Three expert algorithms, time-aware splits: Phase 2 gets smarter
Every Phase 2 model on higher tiers now draws from three different learning algorithms and combines the best from each. And when your data has a time dimension, JITM.ai now respects it automatically, so models don't learn by peeking at the future.
Two of the quieter, deeper upgrades we've shipped this week change results in a very practical way. Your models will usually be more accurate, and they'll be more honest about how accurate they actually are on future data. Here's what changed and why it matters.
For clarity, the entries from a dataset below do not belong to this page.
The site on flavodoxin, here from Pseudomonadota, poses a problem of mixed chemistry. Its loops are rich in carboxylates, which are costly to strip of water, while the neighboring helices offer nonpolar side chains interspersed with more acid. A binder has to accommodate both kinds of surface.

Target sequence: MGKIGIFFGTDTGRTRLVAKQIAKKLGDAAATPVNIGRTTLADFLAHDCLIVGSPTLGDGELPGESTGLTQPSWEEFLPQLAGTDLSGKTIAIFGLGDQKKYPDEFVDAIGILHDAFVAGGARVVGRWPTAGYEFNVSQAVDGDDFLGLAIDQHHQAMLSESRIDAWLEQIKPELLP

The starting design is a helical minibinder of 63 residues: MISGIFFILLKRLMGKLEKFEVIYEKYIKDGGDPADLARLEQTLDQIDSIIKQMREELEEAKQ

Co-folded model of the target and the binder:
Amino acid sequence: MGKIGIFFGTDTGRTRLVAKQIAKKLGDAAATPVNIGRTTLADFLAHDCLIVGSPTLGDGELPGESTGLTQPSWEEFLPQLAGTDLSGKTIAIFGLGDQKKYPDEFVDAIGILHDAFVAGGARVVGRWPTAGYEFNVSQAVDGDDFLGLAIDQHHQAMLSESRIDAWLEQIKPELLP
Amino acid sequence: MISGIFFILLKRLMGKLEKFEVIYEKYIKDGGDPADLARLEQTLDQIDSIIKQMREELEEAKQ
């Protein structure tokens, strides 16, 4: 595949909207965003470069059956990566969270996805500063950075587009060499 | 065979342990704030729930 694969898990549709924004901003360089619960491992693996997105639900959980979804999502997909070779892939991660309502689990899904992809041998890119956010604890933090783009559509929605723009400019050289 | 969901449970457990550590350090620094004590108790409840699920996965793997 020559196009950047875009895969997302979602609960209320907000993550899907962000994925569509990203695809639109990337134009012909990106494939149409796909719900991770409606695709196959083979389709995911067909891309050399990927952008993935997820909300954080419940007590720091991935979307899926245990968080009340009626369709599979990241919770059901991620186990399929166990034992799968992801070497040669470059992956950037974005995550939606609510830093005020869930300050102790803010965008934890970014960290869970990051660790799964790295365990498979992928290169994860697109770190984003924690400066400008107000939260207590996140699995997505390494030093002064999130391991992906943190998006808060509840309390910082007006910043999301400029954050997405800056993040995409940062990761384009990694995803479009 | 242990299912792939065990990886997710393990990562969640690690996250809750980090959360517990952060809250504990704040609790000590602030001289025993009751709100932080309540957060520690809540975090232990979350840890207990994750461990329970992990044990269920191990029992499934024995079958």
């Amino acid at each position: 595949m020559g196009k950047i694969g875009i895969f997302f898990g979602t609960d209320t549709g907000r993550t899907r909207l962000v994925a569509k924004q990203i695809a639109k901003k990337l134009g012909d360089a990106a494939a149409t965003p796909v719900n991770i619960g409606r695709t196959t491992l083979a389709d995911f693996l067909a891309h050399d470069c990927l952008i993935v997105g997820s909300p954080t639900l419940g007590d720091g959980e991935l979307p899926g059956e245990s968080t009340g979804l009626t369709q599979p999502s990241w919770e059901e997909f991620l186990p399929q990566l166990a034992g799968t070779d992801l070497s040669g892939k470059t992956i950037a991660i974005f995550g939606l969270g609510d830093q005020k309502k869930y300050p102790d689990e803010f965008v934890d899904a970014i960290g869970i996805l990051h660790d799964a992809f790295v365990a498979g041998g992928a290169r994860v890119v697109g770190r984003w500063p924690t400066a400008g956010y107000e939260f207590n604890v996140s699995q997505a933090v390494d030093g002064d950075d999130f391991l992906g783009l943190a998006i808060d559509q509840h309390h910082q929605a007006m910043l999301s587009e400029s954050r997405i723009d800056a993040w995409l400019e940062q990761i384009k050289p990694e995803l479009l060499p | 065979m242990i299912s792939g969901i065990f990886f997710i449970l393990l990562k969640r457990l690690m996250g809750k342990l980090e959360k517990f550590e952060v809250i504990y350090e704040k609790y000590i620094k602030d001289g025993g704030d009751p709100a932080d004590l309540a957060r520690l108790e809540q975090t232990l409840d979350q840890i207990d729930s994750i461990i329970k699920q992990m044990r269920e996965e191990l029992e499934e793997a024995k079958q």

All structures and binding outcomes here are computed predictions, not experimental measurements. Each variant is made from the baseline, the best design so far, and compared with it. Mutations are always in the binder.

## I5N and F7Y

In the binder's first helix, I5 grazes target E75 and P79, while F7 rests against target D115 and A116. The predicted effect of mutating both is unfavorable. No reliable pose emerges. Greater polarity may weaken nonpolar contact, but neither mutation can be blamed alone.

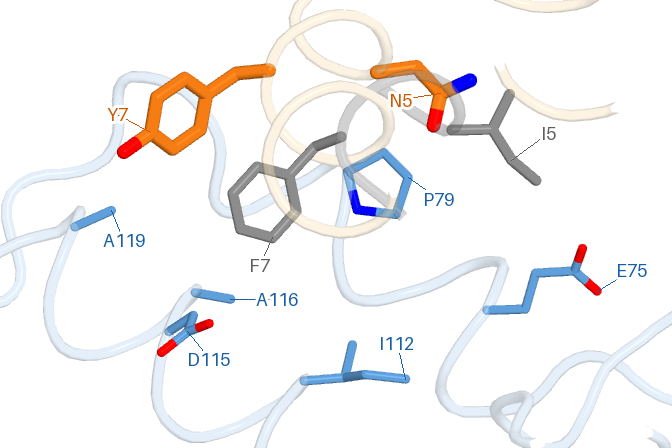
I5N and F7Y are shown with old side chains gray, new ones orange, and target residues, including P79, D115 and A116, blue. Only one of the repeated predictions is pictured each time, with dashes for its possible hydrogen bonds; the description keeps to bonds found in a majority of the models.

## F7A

Three model families, one best answer
For Pro and Enterprise tiers, JITM.ai now trains three different families of gradient-boosted tree models side by side: XGBoost, LightGBM, and CatBoost. Think of these as three expert mathematicians who solve the same problem in slightly different ways. Each has strengths on certain shapes of data: XGBoost is the classic workhorse, LightGBM is unusually fast on wide tables with lots of columns, and CatBoost handles messy categorical fields (things like "city" or "product_category") with less fuss. Instead of betting everything on one algorithm, JITM.ai runs all three through its own hyperparameter search and combines the best from each into an ensemble. The final prediction is a soft vote: each family casts a probability, and those votes are averaged. In practice, that averaging smooths out the weirdness where one family happens to overfit a particular corner of the data.
You can see which family is pulling the weight
The model detail page now gives each family its own colour (XGBoost green, LightGBM gold, CatBoost purple). Every fold card is tagged with the family that produced it, the per-family breakdown panel shows how each one performed, and the live training console tags trials so you can watch each family's search evolve in real time. The common pattern is that one family wins most folds, one or two others win occasional folds, and the ensemble average beats all of them.
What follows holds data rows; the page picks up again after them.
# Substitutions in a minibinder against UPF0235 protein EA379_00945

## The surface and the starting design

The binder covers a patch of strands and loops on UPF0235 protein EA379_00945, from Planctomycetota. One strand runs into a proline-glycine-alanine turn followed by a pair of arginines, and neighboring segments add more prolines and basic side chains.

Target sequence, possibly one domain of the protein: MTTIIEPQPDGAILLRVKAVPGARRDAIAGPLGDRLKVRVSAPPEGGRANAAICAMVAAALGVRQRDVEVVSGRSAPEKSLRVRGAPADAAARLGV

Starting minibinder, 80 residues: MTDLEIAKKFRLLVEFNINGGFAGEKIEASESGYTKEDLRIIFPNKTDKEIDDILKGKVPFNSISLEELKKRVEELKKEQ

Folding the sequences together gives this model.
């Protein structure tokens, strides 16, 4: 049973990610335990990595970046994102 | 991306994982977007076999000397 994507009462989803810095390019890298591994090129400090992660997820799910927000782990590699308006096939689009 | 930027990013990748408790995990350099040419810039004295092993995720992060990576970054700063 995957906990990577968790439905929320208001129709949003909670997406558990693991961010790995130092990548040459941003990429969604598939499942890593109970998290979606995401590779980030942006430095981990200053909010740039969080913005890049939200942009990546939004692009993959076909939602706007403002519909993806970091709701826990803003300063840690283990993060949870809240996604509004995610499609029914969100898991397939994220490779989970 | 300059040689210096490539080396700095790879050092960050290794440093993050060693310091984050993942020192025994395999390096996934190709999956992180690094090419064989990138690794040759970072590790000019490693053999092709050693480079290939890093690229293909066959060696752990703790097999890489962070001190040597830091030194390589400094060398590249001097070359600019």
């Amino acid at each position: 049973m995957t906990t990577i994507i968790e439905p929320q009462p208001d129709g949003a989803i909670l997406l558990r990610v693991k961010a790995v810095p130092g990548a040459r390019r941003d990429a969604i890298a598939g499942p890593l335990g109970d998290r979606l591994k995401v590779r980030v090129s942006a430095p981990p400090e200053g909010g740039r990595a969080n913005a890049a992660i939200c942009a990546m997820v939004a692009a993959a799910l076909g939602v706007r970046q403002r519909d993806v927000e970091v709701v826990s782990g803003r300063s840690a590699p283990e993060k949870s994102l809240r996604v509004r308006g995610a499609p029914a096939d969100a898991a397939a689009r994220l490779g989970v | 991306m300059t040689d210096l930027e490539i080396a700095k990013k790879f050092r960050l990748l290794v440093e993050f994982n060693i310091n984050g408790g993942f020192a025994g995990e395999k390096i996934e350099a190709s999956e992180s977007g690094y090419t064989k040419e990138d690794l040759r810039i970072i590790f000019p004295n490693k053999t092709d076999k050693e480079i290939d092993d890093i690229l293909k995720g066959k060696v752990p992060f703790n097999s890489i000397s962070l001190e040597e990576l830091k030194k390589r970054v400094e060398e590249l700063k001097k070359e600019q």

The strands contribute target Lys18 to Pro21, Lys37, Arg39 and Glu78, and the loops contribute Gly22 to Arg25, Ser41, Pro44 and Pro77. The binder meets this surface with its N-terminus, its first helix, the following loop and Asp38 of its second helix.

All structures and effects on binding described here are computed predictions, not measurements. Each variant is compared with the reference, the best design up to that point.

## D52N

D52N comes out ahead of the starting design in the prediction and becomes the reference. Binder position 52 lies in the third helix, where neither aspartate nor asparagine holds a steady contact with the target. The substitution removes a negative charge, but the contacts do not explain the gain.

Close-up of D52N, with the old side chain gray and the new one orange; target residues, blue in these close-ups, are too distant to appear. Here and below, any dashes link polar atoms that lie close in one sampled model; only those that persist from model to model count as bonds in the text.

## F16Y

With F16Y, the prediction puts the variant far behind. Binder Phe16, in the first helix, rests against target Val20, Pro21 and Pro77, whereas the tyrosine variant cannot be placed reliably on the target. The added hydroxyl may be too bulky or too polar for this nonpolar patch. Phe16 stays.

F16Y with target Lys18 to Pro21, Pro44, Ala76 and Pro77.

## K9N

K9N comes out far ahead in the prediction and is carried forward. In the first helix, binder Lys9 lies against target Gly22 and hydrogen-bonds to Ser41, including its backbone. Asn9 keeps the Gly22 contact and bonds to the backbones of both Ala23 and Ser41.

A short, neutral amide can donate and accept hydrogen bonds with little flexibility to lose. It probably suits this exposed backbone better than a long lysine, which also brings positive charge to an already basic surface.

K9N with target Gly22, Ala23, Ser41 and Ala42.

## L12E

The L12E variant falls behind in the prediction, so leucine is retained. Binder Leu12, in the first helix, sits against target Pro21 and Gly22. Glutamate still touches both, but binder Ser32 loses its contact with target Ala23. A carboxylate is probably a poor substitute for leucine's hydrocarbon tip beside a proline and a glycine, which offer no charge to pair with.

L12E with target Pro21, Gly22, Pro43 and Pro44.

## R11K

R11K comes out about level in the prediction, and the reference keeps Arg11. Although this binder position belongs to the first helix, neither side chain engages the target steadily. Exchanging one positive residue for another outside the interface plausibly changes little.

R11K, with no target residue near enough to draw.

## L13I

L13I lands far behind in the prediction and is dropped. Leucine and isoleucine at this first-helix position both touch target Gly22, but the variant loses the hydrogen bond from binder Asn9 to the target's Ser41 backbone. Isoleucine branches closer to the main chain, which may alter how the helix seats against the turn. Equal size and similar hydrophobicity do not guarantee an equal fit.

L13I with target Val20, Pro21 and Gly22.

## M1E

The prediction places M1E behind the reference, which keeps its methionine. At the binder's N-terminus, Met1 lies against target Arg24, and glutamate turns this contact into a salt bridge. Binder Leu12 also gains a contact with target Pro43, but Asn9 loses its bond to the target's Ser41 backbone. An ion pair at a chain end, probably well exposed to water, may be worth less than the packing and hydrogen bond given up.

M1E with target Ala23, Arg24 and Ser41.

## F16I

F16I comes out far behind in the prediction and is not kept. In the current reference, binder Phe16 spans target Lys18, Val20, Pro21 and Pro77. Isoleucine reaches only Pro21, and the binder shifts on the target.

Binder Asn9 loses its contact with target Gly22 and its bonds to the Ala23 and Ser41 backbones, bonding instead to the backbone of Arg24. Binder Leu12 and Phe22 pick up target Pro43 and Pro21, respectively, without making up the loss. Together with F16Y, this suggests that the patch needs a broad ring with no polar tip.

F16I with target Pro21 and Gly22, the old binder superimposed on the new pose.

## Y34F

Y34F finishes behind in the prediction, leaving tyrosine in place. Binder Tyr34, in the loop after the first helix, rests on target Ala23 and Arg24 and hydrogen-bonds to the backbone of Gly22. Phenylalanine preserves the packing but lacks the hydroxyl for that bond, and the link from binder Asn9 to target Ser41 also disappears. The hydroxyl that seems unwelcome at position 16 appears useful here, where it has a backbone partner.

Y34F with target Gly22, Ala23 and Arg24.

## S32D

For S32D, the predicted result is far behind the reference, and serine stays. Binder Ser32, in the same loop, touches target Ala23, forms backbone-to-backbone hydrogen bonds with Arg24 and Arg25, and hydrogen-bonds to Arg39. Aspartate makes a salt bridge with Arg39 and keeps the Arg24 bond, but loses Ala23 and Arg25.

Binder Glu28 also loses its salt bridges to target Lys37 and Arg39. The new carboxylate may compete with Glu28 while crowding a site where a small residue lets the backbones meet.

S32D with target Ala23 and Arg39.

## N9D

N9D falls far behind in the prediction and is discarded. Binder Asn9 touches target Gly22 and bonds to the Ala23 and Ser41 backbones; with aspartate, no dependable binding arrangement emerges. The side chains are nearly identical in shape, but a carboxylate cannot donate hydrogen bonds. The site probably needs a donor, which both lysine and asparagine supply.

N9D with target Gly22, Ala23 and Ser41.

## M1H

Phase 2 cross-validation, not just a holdout
Previously, Phase 2 evaluated models on a single held-out slice of data. That's a fine first signal, but it can be lucky or unlucky depending on which rows happen to land in the holdout. Phase 2 now uses k-fold cross-validation on higher tiers. We split your training data into folds (5 for Pro, 6 for Enterprise), train a model on all folds except one, and evaluate on the one left out. We rotate through every fold, which gives K independent estimates of real-world performance instead of one. The reported metric is the average, and every fold model is kept and combined at inference time. This is where "fold bagging" comes from: each fold produces a slightly different model, and averaging their predictions tends to be more robust than any single one.
For ML practitioners: what we actually do
We use stratified k-fold for classification (every fold carries the same class balance) and plain k-fold for regression. When a grouping column is present (sessions, users, races), we switch to GroupKFold so the same group never appears in both train and validation. When a datetime axis is detected, we switch to TimeSeriesSplit. All of this is selected automatically from the dataset rather than asked of the user.
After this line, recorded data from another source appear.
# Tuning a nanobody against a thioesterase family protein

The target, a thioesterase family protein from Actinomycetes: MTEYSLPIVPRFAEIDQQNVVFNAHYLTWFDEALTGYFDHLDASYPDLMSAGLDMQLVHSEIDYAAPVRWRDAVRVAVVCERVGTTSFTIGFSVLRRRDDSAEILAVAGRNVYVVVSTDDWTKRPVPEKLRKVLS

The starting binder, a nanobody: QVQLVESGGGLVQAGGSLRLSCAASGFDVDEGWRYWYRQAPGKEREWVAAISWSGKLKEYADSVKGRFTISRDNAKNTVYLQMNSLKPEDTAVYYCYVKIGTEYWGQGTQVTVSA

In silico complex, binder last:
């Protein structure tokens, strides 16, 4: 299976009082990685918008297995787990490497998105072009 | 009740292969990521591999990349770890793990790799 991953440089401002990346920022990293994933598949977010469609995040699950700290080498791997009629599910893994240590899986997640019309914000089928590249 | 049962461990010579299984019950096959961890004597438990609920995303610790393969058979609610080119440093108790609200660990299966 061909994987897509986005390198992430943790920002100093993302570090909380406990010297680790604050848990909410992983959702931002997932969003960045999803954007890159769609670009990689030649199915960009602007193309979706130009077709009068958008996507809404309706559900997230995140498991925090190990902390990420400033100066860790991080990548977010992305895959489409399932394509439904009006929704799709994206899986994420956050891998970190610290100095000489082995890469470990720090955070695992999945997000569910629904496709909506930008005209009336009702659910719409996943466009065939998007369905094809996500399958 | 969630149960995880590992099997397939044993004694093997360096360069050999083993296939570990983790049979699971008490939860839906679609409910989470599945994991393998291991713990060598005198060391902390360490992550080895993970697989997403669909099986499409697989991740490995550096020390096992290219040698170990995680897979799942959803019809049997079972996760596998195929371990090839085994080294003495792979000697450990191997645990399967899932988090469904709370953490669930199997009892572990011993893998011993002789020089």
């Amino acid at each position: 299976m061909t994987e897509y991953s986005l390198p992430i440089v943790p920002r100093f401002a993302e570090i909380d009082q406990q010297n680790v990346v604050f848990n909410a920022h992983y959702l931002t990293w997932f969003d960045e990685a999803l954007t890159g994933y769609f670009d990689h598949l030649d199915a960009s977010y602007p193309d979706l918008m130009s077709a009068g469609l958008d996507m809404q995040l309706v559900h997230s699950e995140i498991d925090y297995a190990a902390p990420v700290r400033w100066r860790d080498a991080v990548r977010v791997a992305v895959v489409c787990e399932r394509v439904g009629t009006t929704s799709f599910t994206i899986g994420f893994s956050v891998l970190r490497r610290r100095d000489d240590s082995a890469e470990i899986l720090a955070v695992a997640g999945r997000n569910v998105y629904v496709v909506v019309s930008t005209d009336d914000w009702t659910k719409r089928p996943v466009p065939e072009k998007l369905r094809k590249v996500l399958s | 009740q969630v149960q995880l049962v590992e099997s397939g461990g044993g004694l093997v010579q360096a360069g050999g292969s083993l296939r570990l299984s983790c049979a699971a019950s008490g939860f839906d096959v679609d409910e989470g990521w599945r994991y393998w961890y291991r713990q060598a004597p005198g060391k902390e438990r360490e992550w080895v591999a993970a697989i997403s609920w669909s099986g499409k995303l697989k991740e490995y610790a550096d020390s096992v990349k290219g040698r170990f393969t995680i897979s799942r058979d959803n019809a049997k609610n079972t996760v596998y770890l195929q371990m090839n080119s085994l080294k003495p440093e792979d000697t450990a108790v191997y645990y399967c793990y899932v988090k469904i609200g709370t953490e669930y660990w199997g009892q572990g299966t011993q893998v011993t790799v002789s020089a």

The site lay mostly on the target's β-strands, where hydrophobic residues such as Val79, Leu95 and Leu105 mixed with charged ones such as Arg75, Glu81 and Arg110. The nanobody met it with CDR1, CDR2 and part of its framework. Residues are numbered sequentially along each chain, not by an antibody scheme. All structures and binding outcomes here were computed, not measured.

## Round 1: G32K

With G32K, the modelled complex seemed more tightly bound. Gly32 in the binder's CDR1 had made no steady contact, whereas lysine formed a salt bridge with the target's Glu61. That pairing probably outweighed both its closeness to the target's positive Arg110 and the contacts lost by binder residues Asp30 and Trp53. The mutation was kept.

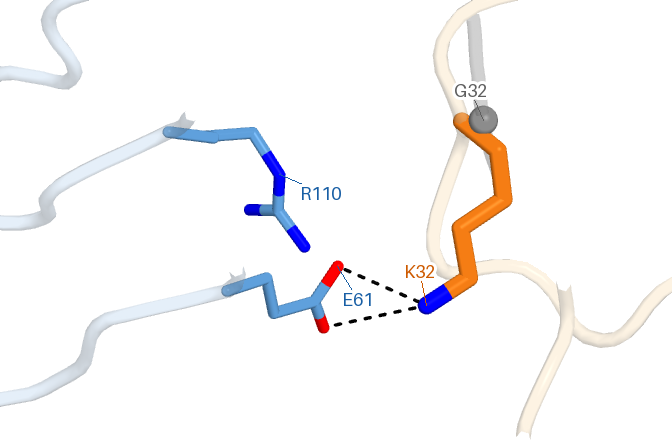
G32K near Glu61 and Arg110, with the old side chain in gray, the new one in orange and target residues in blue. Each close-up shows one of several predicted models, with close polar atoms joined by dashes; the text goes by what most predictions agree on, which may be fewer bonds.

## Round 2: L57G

Time-aware splits for time-aware data
Cross-validation is a problem when your data has a time order. If your dataset is daily sales, sensor readings, or races across a season, randomly shuffling rows into folds lets a model cheat: it sees the future during training and looks brilliant on the holdout, then fails in production. This is the single most common silent bug in real-world ML. JITM.ai now detects a time column automatically. When it finds one, validation switches to chronological mode: the holdout is always the most recent slice of data, and cross-validation uses forward-only folds so each fold trains on everything before a cutoff and validates on the slice that comes right after. The model never sees any row more recent than what it's predicting.
Smarter datetime features on time-series data
We also trimmed what the feature engineer extracts from the time column itself on these datasets. Parts like "year" or a day-of-month index that keeps trending across the series create artificial distribution shifts between train and validation (the training period has dates the validation period can never see), so those get dropped on the detected time axis. Seasonal, cyclic parts (month, day-of-week, hour, is-weekend) stay, because they repeat and generalise. On top of that, our leakage detection still runs: if training metrics are dramatically better than validation, we flag it as likely leakage (future-into-past, target-derived features, or ID leakage) without blocking the run.

What you should do
Nothing. If your data has a time dimension, JITM.ai will notice. If you're on Pro or Enterprise, you're getting three-family ensembles and k-fold validation by default. Builder tier still gets Phase 2 with time-aware holdout and the same leakage checks, with XGBoost as the sole family. Free tier sees Phase 1 results only. The improvements apply to every new model you train from now, and existing models keep serving predictions from their original training until you retrain them.